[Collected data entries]

□ □ □

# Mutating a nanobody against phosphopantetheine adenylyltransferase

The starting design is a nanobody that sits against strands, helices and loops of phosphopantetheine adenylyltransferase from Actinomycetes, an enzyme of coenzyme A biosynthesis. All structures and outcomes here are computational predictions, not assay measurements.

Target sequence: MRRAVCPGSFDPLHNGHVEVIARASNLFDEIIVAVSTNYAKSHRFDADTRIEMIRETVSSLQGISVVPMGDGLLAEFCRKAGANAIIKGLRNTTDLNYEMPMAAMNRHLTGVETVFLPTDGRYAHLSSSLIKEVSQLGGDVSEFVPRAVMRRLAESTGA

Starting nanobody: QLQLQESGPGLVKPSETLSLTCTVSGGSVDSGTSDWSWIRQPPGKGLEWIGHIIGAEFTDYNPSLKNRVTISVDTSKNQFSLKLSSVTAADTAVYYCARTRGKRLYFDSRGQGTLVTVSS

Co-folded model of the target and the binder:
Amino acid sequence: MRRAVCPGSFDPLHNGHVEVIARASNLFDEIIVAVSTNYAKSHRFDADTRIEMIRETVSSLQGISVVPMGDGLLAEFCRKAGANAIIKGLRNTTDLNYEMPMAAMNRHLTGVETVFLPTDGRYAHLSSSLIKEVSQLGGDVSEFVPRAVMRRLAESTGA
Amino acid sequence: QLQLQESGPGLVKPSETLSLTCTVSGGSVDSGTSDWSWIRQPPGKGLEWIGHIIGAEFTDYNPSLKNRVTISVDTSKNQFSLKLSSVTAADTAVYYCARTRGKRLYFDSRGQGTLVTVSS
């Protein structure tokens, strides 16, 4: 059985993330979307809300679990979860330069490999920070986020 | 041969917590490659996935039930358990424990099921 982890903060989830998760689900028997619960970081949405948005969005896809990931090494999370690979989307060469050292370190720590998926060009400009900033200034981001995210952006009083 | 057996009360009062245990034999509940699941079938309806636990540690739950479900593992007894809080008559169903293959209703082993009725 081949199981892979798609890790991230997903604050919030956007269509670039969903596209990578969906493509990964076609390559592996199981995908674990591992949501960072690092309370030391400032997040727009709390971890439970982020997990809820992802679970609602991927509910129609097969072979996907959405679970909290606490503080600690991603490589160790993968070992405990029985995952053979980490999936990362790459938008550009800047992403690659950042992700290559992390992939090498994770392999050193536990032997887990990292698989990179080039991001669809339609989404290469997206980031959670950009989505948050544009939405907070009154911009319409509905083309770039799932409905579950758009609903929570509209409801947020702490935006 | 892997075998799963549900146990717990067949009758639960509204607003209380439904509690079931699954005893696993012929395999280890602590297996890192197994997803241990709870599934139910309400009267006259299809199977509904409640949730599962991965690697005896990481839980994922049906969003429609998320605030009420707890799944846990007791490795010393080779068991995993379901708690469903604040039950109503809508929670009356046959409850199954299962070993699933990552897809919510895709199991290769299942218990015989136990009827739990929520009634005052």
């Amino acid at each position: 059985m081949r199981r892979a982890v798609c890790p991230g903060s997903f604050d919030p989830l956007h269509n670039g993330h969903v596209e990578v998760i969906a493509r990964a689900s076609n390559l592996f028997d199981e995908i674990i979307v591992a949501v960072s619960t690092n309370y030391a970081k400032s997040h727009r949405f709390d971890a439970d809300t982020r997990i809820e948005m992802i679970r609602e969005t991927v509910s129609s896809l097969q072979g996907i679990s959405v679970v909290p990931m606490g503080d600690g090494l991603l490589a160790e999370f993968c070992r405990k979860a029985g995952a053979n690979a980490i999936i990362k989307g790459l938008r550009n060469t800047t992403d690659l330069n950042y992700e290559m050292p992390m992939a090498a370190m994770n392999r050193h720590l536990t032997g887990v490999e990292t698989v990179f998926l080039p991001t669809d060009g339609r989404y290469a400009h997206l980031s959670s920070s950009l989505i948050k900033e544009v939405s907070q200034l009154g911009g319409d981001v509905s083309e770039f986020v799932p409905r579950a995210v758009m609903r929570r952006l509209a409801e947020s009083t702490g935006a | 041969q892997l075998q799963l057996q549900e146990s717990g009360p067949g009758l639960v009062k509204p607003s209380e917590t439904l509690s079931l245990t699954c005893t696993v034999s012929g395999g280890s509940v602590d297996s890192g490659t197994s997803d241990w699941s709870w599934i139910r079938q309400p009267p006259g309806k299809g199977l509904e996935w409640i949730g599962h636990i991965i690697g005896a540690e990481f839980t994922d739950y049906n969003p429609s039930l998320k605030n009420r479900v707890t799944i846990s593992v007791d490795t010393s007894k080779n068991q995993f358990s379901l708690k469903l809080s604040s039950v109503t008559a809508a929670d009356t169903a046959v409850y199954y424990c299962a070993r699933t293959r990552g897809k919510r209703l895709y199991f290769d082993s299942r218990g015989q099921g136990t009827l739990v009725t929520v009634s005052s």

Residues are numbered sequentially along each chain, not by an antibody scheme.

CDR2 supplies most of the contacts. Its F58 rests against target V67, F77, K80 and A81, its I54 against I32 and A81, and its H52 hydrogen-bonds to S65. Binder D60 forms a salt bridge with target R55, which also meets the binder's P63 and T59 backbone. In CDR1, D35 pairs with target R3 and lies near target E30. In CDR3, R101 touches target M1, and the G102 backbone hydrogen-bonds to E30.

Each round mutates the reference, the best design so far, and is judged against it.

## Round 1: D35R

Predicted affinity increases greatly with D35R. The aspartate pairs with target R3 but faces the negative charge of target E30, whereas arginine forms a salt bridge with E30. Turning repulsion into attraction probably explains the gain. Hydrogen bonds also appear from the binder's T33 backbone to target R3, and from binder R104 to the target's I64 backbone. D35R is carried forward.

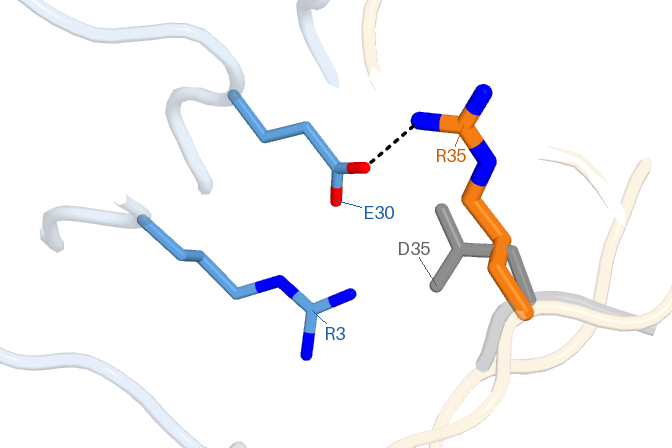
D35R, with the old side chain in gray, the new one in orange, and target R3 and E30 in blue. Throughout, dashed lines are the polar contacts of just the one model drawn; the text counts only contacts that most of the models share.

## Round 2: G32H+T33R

□ □ □

Try it » Report the lines above that contain "MRRAVCPGSFDPLHNGHVEVIARASNLFDEIIVAVSTNYAKSHRFDADTRIEMIRETVSSLQGISVVPMGDGLLAEFCRKAGANAIIKGLRNTTDLNYEMPMAAMNRHLTGVETVFLPTDGRYAHLSSSLIKEVSQLGGDVSEFVPRAVMRRLAESTGA".

Reply to the task »
Target sequence: MRRAVCPGSFDPLHNGHVEVIARASNLFDEIIVAVSTNYAKSHRFDADTRIEMIRETVSSLQGISVVPMGDGLLAEFCRKAGANAIIKGLRNTTDLNYEMPMAAMNRHLTGVETVFLPTDGRYAHLSSSLIKEVSQLGGDVSEFVPRAVMRRLAESTGA
Amino acid sequence: MRRAVCPGSFDPLHNGHVEVIARASNLFDEIIVAVSTNYAKSHRFDADTRIEMIRETVSSLQGISVVPMGDGLLAEFCRKAGANAIIKGLRNTTDLNYEMPMAAMNRHLTGVETVFLPTDGRYAHLSSSLIKEVSQLGGDVSEFVPRAVMRRLAESTGA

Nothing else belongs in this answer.